*Task*
Only the pictures are to be left out; set down the rest of the records exactly.

*Data supplied*
::::::::

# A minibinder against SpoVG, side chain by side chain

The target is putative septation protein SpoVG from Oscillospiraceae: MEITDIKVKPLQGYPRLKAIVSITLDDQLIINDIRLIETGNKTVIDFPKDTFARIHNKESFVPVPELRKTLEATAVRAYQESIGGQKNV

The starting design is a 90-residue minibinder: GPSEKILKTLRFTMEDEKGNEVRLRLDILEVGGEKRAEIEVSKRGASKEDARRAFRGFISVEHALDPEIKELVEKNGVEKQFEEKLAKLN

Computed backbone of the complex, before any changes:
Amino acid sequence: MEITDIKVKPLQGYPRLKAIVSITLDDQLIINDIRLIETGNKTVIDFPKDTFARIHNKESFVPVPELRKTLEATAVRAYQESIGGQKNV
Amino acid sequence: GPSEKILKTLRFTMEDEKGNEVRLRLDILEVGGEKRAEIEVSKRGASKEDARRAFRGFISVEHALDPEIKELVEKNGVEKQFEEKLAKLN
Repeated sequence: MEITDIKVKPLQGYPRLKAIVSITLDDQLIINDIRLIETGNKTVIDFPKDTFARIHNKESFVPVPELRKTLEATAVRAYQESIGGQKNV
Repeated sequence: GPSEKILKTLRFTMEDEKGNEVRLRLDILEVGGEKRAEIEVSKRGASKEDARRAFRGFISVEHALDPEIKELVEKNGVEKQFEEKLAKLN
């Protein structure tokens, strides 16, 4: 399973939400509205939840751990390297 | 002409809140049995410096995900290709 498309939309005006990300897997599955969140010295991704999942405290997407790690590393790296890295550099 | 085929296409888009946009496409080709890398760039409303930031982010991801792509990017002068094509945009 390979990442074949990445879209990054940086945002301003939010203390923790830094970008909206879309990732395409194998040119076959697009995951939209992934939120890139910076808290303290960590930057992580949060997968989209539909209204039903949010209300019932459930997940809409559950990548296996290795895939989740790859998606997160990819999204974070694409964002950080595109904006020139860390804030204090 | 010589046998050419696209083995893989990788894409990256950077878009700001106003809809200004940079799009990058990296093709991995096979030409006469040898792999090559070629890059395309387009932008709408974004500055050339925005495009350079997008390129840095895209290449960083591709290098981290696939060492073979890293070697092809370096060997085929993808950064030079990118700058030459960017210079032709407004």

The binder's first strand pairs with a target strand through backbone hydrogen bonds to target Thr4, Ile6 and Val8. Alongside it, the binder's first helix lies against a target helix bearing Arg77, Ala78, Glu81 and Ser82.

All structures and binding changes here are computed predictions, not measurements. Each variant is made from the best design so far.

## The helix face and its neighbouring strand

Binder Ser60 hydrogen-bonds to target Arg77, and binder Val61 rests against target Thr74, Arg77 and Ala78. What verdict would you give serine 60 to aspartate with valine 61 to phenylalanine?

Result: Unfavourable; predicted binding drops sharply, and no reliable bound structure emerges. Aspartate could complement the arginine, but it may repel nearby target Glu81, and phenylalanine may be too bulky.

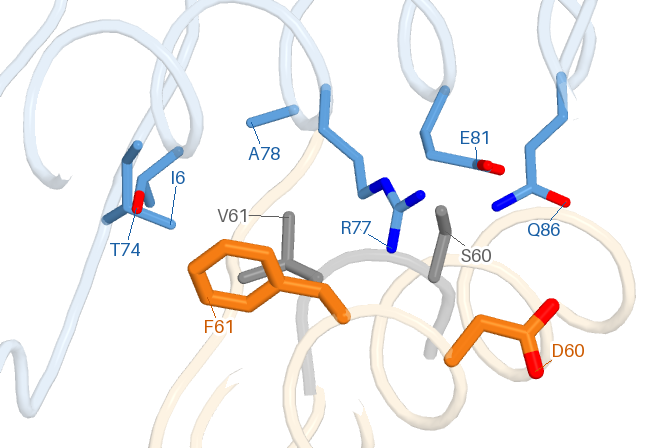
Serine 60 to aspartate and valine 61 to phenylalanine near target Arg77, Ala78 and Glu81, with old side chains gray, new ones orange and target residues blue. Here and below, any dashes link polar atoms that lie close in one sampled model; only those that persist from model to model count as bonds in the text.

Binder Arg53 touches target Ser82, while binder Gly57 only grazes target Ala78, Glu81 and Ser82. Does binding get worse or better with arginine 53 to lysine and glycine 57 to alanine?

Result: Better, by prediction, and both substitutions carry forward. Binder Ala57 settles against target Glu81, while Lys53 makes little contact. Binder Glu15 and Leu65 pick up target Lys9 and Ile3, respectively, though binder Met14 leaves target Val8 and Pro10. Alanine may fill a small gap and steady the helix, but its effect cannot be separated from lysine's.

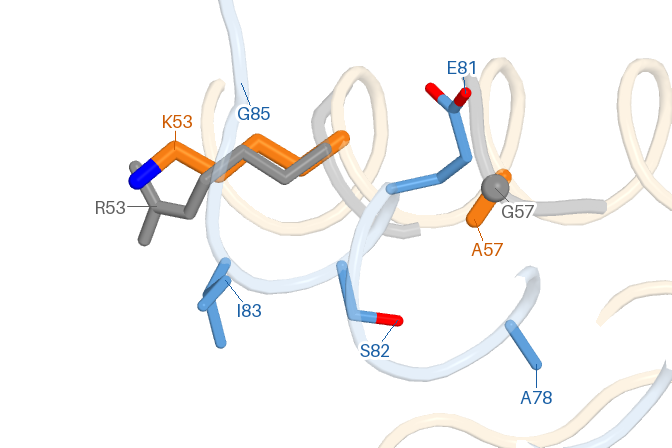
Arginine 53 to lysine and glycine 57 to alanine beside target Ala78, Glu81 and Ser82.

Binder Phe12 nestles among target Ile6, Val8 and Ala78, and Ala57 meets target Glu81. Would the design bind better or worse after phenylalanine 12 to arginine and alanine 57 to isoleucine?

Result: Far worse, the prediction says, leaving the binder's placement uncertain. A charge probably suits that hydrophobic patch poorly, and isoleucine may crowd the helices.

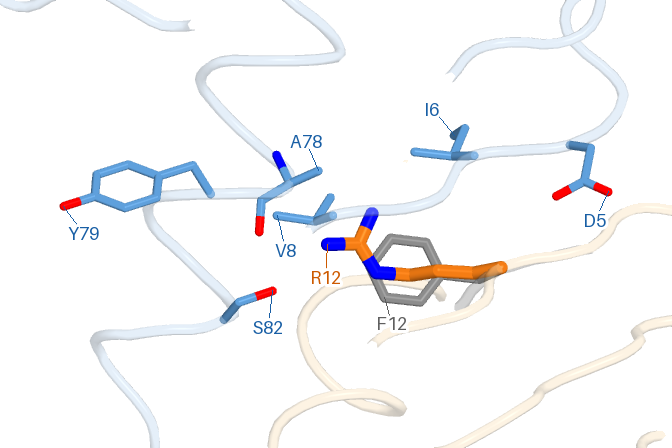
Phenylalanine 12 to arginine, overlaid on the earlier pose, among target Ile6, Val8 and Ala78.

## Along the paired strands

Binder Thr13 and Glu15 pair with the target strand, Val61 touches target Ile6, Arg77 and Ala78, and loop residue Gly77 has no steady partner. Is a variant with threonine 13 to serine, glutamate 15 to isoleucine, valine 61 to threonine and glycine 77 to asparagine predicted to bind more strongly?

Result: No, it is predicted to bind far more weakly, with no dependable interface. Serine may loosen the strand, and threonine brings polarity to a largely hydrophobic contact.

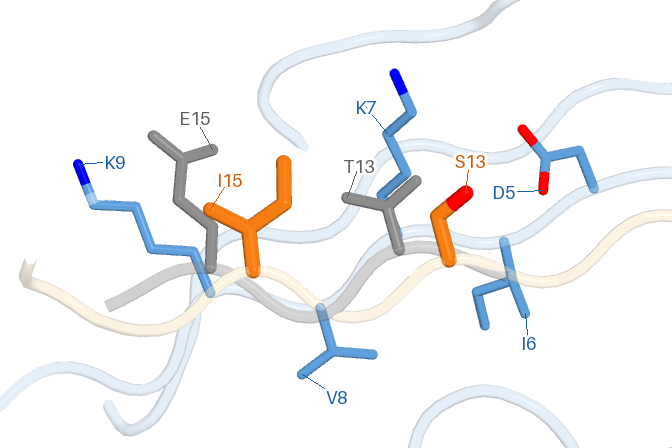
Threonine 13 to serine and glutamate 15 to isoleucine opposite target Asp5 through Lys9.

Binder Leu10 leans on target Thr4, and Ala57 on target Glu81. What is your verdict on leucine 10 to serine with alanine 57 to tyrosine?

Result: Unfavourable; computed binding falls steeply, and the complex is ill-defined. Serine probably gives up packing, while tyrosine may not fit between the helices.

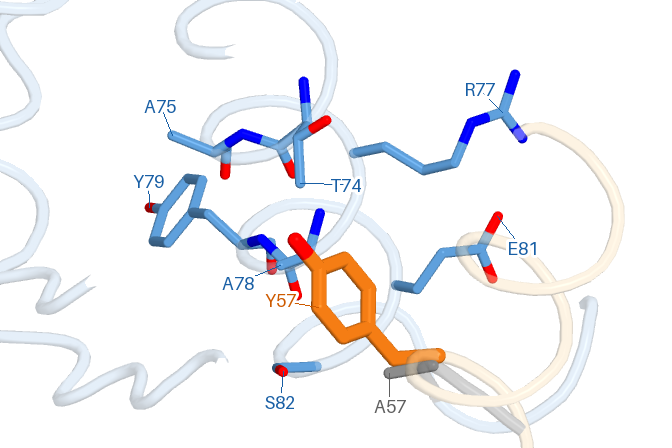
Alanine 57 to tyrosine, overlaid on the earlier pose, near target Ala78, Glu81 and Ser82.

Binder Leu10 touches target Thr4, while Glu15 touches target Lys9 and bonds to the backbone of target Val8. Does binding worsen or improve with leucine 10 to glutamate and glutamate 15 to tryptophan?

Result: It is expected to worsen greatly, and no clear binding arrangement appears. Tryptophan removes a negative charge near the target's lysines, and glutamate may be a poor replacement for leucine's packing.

::::::::

*Answer section*
# A minibinder against SpoVG, side chain by side chain

The target is putative septation protein SpoVG from Oscillospiraceae: MEITDIKVKPLQGYPRLKAIVSITLDDQLIINDIRLIETGNKTVIDFPKDTFARIHNKESFVPVPELRKTLEATAVRAYQESIGGQKNV

The starting design is a 90-residue minibinder: GPSEKILKTLRFTMEDEKGNEVRLRLDILEVGGEKRAEIEVSKRGASKEDARRAFRGFISVEHALDPEIKELVEKNGVEKQFEEKLAKLN

Computed backbone of the complex, before any changes:
Amino acid sequence: MEITDIKVKPLQGYPRLKAIVSITLDDQLIINDIRLIETGNKTVIDFPKDTFARIHNKESFVPVPELRKTLEATAVRAYQESIGGQKNV
Amino acid sequence: GPSEKILKTLRFTMEDEKGNEVRLRLDILEVGGEKRAEIEVSKRGASKEDARRAFRGFISVEHALDPEIKELVEKNGVEKQFEEKLAKLN
Repeated sequence: MEITDIKVKPLQGYPRLKAIVSITLDDQLIINDIRLIETGNKTVIDFPKDTFARIHNKESFVPVPELRKTLEATAVRAYQESIGGQKNV
Repeated sequence: GPSEKILKTLRFTMEDEKGNEVRLRLDILEVGGEKRAEIEVSKRGASKEDARRAFRGFISVEHALDPEIKELVEKNGVEKQFEEKLAKLN
């Protein structure tokens, strides 16, 4: 399973939400509205939840751990390297 | 002409809140049995410096995900290709 498309939309005006990300897997599955969140010295991704999942405290997407790690590393790296890295550099 | 085929296409888009946009496409080709890398760039409303930031982010991801792509990017002068094509945009 390979990442074949990445879209990054940086945002301003939010203390923790830094970008909206879309990732395409194998040119076959697009995951939209992934939120890139910076808290303290960590930057992580949060997968989209539909209204039903949010209300019932459930997940809409559950990548296996290795895939989740790859998606997160990819999204974070694409964002950080595109904006020139860390804030204090 | 010589046998050419696209083995893989990788894409990256950077878009700001106003809809200004940079799009990058990296093709991995096979030409006469040898792999090559070629890059395309387009932008709408974004500055050339925005495009350079997008390129840095895209290449960083591709290098981290696939060492073979890293070697092809370096060997085929993808950064030079990118700058030459960017210079032709407004």

The binder's first strand pairs with a target strand through backbone hydrogen bonds to target Thr4, Ile6 and Val8. Alongside it, the binder's first helix lies against a target helix bearing Arg77, Ala78, Glu81 and Ser82.

All structures and binding changes here are computed predictions, not measurements. Each variant is made from the best design so far.

## The helix face and its neighbouring strand

Binder Ser60 hydrogen-bonds to target Arg77, and binder Val61 rests against target Thr74, Arg77 and Ala78. What verdict would you give serine 60 to aspartate with valine 61 to phenylalanine?

Result: Unfavourable; predicted binding drops sharply, and no reliable bound structure emerges. Aspartate could complement the arginine, but it may repel nearby target Glu81, and phenylalanine may be too bulky.

Serine 60 to aspartate and valine 61 to phenylalanine near target Arg77, Ala78 and Glu81, with old side chains gray, new ones orange and target residues blue. Here and below, any dashes link polar atoms that lie close in one sampled model; only those that persist from model to model count as bonds in the text.

Binder Arg53 touches target Ser82, while binder Gly57 only grazes target Ala78, Glu81 and Ser82. Does binding get worse or better with arginine 53 to lysine and glycine 57 to alanine?

Result: Better, by prediction, and both substitutions carry forward. Binder Ala57 settles against target Glu81, while Lys53 makes little contact. Binder Glu15 and Leu65 pick up target Lys9 and Ile3, respectively, though binder Met14 leaves target Val8 and Pro10. Alanine may fill a small gap and steady the helix, but its effect cannot be separated from lysine's.

Arginine 53 to lysine and glycine 57 to alanine beside target Ala78, Glu81 and Ser82.

Binder Phe12 nestles among target Ile6, Val8 and Ala78, and Ala57 meets target Glu81. Would the design bind better or worse after phenylalanine 12 to arginine and alanine 57 to isoleucine?

Result: Far worse, the prediction says, leaving the binder's placement uncertain. A charge probably suits that hydrophobic patch poorly, and isoleucine may crowd the helices.

Phenylalanine 12 to arginine, overlaid on the earlier pose, among target Ile6, Val8 and Ala78.

## Along the paired strands

Binder Thr13 and Glu15 pair with the target strand, Val61 touches target Ile6, Arg77 and Ala78, and loop residue Gly77 has no steady partner. Is a variant with threonine 13 to serine, glutamate 15 to isoleucine, valine 61 to threonine and glycine 77 to asparagine predicted to bind more strongly?

Result: No, it is predicted to bind far more weakly, with no dependable interface. Serine may loosen the strand, and threonine brings polarity to a largely hydrophobic contact.

Threonine 13 to serine and glutamate 15 to isoleucine opposite target Asp5 through Lys9.

Binder Leu10 leans on target Thr4, and Ala57 on target Glu81. What is your verdict on leucine 10 to serine with alanine 57 to tyrosine?

Result: Unfavourable; computed binding falls steeply, and the complex is ill-defined. Serine probably gives up packing, while tyrosine may not fit between the helices.

Alanine 57 to tyrosine, overlaid on the earlier pose, near target Ala78, Glu81 and Ser82.

Binder Leu10 touches target Thr4, while Glu15 touches target Lys9 and bonds to the backbone of target Val8. Does binding worsen or improve with leucine 10 to glutamate and glutamate 15 to tryptophan?

Result: It is expected to worsen greatly, and no clear binding arrangement appears. Tryptophan removes a negative charge near the target's lysines, and glutamate may be a poor replacement for leucine's packing.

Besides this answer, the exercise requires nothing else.